El presidente chino, Xi Jinping, intentó responder este viernes a las críticas contra su iniciativa de las Nuevas Rutas de la Seda proponiendo proyectos «verdes», financieramente viables y sin corrupción, en la apertura de una cumbre en Pekín.

Frente a Vladimir Putin y cuatro decenas de mandatarios mundiales más que asistieron al encuentro, el presidente chino, que se encuentra sumido en una guerra comercial con Estados Unidos, se posicionó en contra del proteccionismo, aunque en la sala no había ningún representante de Washington para escucharlo.
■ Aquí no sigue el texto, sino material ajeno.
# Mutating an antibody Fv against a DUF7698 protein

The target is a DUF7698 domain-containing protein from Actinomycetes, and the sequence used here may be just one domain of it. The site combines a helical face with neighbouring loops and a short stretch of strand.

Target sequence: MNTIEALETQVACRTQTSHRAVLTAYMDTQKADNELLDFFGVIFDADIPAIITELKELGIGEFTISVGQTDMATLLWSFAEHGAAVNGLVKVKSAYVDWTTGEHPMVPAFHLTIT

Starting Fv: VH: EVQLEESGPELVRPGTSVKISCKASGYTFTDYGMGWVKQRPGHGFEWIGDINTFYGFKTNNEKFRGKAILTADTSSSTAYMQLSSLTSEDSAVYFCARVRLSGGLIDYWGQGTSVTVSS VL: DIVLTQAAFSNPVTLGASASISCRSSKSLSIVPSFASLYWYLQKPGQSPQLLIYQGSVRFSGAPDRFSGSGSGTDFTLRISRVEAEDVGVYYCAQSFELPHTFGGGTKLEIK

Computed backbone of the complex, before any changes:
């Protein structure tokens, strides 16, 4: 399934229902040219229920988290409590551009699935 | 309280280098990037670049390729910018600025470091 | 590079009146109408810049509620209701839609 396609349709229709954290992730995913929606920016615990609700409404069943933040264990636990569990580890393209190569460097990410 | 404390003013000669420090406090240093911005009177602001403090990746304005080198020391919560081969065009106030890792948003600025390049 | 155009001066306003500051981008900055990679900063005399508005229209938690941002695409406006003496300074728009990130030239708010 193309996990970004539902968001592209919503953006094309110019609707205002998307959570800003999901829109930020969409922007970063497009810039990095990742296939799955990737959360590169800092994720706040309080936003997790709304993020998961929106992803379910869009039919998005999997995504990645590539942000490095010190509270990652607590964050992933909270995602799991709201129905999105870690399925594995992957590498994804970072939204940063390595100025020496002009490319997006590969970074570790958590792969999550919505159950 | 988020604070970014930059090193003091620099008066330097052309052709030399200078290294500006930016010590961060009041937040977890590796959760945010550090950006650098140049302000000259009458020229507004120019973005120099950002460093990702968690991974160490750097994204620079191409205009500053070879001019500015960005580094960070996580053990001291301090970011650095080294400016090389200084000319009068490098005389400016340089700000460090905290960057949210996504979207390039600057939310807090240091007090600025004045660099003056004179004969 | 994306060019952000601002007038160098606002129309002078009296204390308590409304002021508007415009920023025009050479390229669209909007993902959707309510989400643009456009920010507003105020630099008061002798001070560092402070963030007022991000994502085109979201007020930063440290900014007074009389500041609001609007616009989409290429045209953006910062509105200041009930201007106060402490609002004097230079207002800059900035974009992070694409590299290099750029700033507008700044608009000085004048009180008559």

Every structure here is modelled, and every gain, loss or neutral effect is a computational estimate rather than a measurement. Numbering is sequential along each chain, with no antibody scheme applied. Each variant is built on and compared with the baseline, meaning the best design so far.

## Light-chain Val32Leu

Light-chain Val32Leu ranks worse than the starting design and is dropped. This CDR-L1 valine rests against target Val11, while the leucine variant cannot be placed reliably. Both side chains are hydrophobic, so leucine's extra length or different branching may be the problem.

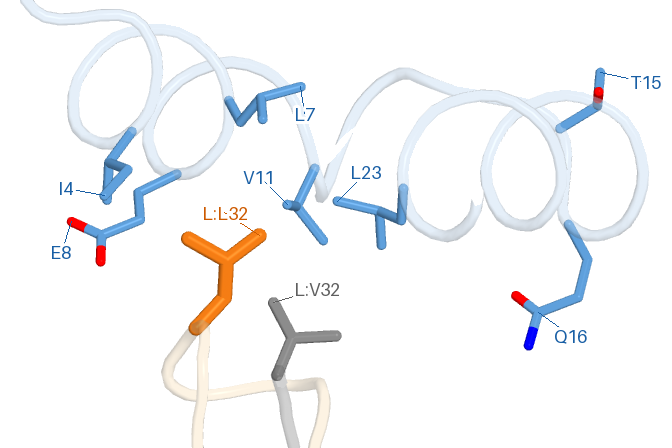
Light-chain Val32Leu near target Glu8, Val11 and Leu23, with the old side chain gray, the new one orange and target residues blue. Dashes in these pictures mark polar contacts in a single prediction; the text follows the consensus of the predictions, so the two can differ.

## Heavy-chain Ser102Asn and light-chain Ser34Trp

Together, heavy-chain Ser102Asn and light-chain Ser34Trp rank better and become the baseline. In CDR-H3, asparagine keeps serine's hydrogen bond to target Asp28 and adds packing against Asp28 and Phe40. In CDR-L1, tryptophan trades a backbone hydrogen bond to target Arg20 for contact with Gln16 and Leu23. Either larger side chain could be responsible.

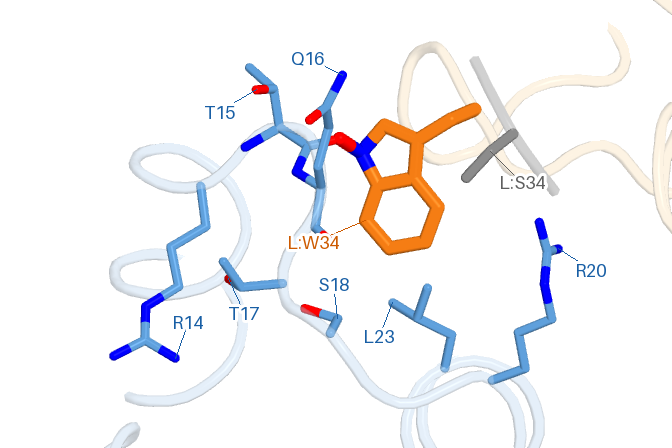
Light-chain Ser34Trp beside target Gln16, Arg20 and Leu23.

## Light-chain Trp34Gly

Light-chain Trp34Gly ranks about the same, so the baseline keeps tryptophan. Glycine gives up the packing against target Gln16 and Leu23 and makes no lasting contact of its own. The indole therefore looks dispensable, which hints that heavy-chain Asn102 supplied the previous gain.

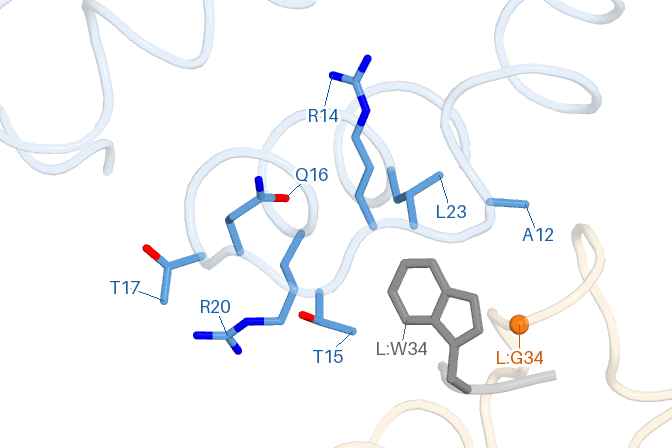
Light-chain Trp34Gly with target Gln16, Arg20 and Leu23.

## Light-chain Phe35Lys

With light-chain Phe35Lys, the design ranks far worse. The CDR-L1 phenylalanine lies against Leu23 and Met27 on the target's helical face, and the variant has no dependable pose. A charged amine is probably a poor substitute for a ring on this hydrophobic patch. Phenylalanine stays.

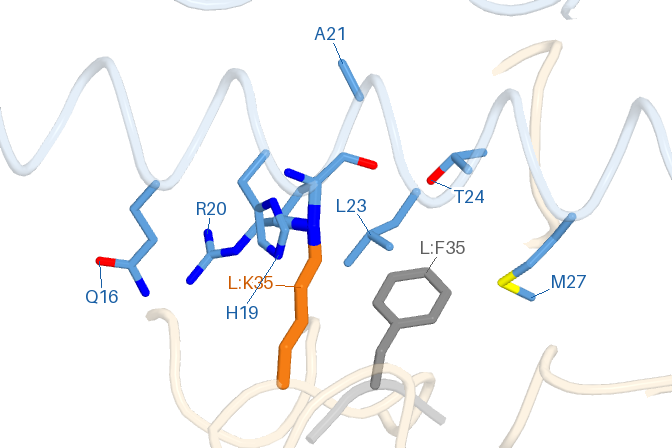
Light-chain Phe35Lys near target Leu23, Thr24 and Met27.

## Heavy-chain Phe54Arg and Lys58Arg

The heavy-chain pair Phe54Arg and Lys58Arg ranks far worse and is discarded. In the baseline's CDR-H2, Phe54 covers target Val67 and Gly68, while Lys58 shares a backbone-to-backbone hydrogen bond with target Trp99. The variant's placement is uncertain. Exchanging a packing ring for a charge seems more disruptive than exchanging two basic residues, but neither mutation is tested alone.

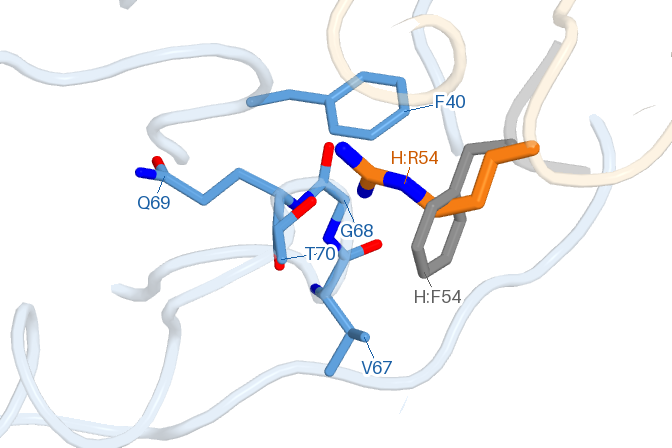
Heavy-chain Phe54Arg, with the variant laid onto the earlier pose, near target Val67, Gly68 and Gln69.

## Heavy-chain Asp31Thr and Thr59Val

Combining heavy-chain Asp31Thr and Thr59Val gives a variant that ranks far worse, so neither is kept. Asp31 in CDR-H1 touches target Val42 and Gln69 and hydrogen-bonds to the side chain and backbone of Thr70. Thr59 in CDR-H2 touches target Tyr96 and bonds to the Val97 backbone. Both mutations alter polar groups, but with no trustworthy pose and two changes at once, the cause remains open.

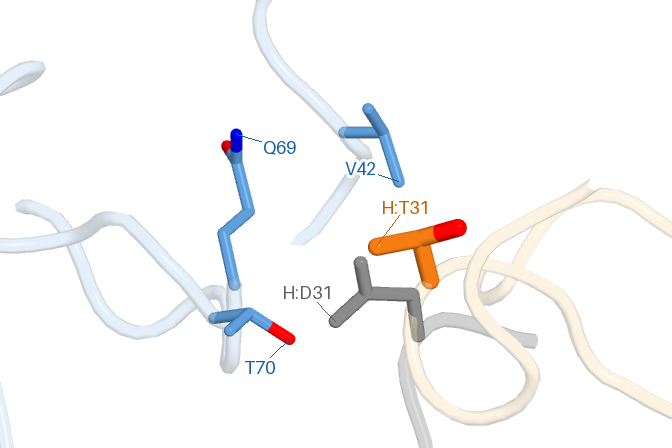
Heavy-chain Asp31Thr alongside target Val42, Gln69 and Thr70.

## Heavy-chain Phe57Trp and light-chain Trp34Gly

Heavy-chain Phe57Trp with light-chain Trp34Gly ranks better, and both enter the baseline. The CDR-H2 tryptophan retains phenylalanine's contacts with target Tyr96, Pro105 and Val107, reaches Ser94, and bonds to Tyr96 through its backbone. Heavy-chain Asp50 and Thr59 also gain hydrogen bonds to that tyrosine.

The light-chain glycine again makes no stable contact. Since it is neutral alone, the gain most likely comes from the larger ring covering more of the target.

Estados Unidos tilda la iniciativa de «proyecto vanidoso» y cargó contra Italia cuando se desmarcó del resto de grandes economías y se sumó a ella.
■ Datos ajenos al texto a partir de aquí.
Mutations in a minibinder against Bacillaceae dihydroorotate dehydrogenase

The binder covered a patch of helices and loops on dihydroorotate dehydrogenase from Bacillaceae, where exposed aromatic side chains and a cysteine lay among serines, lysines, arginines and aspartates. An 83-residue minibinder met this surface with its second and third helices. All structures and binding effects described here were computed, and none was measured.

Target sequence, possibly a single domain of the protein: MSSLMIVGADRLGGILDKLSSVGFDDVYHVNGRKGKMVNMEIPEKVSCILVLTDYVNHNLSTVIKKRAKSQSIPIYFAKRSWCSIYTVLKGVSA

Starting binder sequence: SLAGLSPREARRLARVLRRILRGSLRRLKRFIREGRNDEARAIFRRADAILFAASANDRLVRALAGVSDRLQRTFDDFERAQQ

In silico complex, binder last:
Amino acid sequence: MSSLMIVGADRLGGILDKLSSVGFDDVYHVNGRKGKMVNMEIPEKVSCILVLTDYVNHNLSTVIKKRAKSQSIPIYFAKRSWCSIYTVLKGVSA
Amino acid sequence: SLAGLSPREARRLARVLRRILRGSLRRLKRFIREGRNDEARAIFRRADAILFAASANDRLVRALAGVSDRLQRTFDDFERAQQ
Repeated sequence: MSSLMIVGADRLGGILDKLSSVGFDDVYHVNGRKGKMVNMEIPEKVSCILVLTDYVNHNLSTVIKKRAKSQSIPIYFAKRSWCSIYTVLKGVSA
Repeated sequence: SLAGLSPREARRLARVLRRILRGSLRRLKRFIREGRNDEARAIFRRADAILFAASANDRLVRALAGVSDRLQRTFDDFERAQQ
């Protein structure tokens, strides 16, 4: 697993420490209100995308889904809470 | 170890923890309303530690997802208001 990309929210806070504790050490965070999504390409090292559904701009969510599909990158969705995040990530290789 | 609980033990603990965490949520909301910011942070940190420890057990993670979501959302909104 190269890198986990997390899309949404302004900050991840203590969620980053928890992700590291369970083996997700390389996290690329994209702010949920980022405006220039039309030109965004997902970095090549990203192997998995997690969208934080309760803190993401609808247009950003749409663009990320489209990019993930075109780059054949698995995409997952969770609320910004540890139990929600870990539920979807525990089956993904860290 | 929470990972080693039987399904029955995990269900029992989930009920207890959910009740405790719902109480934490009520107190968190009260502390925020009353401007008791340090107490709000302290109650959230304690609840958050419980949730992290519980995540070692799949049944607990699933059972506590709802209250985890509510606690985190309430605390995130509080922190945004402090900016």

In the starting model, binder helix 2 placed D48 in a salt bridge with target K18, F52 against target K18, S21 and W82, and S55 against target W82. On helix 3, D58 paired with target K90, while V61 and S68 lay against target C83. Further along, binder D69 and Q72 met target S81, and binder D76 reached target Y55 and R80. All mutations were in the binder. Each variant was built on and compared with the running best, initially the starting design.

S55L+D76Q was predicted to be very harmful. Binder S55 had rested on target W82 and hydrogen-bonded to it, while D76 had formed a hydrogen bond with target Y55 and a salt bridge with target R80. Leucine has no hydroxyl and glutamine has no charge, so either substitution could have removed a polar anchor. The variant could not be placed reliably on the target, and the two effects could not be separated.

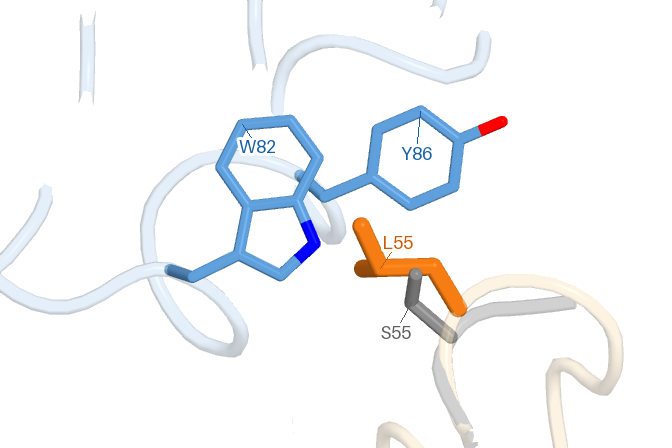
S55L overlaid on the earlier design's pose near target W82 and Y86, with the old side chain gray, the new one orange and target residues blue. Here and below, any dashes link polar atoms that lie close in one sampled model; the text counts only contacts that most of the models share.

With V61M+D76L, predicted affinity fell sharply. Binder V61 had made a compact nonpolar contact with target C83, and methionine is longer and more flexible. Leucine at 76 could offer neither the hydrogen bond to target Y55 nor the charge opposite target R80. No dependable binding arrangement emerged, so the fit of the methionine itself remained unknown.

El líder de la segunda economía mundial celebró por segunda vez una cumbre dedicada a las Nuevas Rutas de la Seda, una iniciativa dirigida a construir infraestructuras en países en desarrollo que las necesitan con urgencia en Asia, Europa y África.

El objetivo es apuntalar las relaciones entre el gigante asiático y sus principales socios comerciales, a los que necesita para asegurarse tanto sus suministros como sus mercados.

Pero los críticos le reprochan que favorece ante todo a las empresas chinas y que los proyectos representan «una trampa para la deuda» de las naciones beneficiarias de los préstamos concedidos por los bancos chinos.

Un ejemplo de manual es el de Sri Lanka que, al no poder cumplir con los reembolsos, tuvo que ceder a Pekín el control de un puerto en aguas profundas durante 99 años.

– «Tolerancia cero» –

En respuesta, Xi Jinping defendió unos proyectos que sean «viables» para los presupuestos de los países participantes.

«Todo debe hacerse de forma transparente y debemos tener tolerancia cero con la corrupción», afirmó en un discurso de una media hora de duración.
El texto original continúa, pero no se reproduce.